Constitutive degradation of PML/RARalpha through the proteasome pathway mediates retinoic acid resistance.

PML/RARalpha is the leukemogenetic protein of acute promyelocytic leukemia (APL). Treatment with retinoic acid (RA) induces degradation of PML/RARalpha, differentiation of leukaemic blasts, and disease remission. However, RA resistance arises during RA treatment of APL patients. To investigate the phenomenon of RA resistance in APL, we generated RA-resistant sublines from APL-derived NB4 cells. The NB4.007/6 RA-resistant subline does not express the PML/RARalpha protein, although its mRNA is detectable at levels comparable to those of the parental cell line.
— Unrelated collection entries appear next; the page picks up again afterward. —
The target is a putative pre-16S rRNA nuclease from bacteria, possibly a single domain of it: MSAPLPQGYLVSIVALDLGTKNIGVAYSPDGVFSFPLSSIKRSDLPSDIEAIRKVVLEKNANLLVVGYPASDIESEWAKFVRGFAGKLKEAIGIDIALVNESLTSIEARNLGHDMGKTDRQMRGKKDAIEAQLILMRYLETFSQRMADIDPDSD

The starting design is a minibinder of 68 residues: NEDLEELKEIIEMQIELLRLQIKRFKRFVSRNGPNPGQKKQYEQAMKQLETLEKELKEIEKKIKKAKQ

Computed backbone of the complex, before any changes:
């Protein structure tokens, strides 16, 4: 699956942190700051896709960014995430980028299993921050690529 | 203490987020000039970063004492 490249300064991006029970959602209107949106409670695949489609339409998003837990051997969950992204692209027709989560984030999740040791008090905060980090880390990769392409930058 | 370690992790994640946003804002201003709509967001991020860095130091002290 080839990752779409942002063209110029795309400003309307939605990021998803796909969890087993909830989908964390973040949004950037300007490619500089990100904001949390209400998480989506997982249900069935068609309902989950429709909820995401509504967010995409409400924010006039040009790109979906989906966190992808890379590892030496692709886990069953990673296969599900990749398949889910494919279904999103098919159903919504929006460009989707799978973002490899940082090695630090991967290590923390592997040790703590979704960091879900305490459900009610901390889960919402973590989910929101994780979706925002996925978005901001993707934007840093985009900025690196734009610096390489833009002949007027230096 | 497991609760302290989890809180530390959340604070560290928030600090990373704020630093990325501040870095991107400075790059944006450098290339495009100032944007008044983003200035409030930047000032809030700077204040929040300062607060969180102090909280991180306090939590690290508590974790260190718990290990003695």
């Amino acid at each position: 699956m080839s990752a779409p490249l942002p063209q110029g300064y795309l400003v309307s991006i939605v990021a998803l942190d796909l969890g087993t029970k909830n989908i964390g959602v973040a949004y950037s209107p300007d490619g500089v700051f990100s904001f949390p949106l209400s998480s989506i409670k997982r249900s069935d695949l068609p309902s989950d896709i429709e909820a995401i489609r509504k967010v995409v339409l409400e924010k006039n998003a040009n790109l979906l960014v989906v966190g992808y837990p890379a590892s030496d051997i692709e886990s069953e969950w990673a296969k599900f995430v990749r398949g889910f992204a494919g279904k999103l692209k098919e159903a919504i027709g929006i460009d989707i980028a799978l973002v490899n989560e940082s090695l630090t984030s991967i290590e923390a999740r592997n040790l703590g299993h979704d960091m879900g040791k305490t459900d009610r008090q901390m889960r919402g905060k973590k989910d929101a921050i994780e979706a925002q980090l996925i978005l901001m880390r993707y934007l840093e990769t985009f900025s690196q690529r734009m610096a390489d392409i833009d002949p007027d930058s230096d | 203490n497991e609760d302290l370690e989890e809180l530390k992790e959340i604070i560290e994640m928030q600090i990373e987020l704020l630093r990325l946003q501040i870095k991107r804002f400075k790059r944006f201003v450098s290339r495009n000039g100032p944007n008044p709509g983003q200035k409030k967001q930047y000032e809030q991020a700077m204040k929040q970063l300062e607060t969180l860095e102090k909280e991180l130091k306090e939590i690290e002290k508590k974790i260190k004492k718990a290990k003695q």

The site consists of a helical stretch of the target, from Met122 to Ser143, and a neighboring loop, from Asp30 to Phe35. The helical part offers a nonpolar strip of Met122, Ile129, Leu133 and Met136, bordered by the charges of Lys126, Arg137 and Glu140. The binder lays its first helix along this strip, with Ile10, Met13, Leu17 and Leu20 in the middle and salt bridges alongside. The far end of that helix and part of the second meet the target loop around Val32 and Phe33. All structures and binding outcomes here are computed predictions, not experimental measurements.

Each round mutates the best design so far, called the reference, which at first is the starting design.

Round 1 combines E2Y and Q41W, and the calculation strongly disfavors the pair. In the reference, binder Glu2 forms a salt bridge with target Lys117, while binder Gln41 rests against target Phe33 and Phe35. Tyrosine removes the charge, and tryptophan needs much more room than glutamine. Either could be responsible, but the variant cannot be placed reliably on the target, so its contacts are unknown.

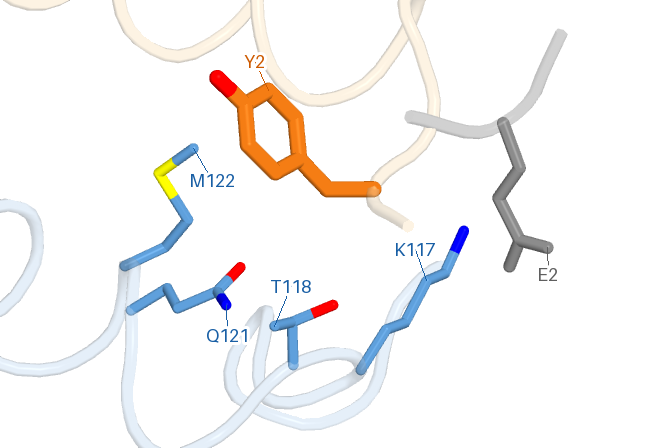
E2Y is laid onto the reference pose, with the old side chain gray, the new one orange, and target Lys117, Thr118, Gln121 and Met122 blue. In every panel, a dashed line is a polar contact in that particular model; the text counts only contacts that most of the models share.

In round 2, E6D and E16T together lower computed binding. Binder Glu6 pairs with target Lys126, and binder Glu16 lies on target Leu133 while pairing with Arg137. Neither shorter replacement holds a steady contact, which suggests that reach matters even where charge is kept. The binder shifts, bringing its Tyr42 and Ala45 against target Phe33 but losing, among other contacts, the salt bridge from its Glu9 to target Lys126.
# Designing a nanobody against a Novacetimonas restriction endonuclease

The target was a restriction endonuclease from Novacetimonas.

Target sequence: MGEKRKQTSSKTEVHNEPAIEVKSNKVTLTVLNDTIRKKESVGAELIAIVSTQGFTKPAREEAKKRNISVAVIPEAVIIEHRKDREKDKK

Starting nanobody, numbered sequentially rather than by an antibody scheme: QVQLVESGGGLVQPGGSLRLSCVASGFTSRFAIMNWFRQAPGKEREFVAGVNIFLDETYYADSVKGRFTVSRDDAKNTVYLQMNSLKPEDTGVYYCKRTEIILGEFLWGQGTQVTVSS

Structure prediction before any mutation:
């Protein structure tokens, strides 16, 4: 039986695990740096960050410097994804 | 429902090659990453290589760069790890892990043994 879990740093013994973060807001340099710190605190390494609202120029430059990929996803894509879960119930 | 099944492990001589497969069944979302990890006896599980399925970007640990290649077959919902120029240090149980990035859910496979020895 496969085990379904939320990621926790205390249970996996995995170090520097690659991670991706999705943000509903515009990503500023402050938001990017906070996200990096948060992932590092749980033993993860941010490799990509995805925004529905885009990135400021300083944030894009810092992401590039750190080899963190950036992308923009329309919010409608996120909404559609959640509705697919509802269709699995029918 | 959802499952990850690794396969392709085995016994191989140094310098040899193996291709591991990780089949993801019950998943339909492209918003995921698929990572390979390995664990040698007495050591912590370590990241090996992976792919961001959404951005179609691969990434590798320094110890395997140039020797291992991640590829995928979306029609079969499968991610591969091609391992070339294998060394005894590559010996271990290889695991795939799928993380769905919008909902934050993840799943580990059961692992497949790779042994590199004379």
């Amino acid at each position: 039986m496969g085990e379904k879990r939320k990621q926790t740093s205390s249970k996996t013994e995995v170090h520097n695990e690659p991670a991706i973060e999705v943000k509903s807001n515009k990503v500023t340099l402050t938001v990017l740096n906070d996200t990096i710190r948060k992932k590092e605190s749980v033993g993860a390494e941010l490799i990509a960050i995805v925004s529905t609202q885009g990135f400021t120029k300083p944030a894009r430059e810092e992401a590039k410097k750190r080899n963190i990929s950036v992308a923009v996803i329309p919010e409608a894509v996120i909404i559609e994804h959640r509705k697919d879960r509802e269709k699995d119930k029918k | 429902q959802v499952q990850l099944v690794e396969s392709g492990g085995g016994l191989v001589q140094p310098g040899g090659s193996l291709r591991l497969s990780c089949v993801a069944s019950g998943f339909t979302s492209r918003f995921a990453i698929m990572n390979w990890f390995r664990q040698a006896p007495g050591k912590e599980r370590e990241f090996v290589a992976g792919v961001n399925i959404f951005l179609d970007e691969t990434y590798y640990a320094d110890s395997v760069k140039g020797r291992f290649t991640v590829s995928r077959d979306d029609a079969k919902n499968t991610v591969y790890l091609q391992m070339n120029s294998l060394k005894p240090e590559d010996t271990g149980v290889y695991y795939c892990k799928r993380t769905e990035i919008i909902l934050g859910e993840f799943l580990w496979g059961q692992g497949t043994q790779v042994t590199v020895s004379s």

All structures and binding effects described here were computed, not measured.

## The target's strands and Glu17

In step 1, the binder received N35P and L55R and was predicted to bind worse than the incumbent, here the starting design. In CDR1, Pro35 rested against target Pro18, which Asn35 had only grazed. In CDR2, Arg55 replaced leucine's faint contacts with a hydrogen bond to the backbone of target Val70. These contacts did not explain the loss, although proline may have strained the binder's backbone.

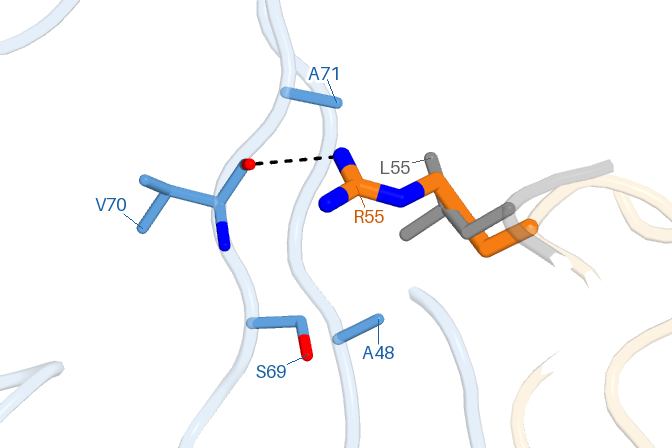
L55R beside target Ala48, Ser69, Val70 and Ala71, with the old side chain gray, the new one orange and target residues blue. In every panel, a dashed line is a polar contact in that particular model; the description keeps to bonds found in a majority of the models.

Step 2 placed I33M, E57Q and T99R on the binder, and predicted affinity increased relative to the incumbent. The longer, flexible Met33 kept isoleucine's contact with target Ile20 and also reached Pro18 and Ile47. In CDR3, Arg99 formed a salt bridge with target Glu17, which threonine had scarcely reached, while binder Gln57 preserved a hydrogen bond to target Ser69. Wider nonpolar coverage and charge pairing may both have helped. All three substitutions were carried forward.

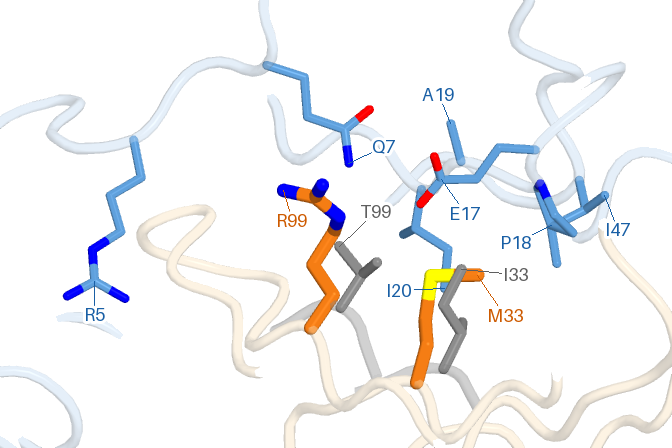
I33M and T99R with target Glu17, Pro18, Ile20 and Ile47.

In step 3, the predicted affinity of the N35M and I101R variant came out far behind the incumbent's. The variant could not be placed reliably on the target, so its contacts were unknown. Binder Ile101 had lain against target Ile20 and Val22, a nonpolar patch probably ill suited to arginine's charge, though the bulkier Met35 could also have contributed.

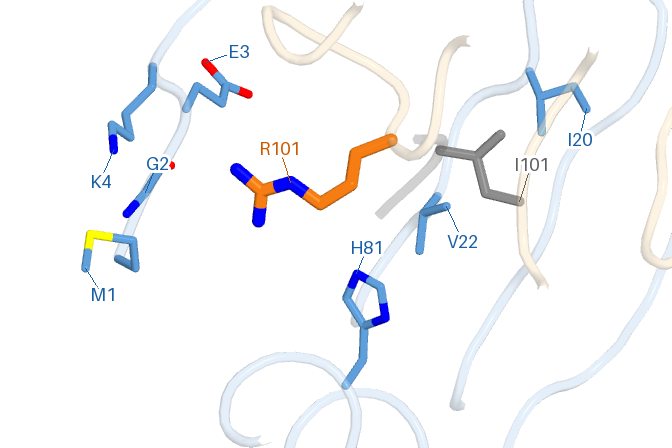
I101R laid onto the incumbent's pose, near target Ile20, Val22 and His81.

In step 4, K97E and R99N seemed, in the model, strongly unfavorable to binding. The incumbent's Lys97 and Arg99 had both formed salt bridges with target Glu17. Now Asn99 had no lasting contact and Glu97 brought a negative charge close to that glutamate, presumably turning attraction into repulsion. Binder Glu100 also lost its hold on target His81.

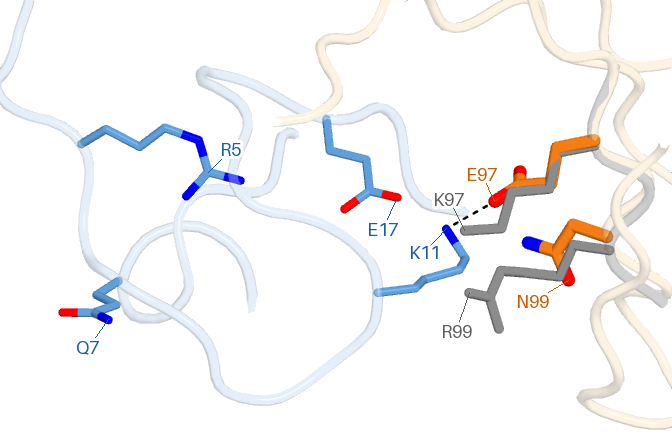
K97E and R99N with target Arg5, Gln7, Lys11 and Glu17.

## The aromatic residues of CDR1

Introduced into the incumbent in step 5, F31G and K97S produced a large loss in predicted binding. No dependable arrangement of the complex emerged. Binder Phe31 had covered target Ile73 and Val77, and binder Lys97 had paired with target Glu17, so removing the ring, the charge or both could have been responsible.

In vitro degradation assays showed that the half-life of PML/RARalpha is less than 30 minutes in NB4.007/6 and longer than 3 hours in NB4. Treatment of NB4.007/6 cells with the proteasome inhibitors LLnL and lactacystin partially restored PML/RARalpha protein expression and resulted in a partial release of the RA-resistant phenotype. Similarly, forced expression of PML/RARalpha, but not RARalpha, into the NB4/007.6 cells restored sensitivity to RA treatment to levels comparable to those of the NB4 cells. These results indicate that constitutive degradation of PML/RARalpha protein may lead to RA resistance and that PML/RARalpha expression is crucial to convey RA sensitivity to APL cells.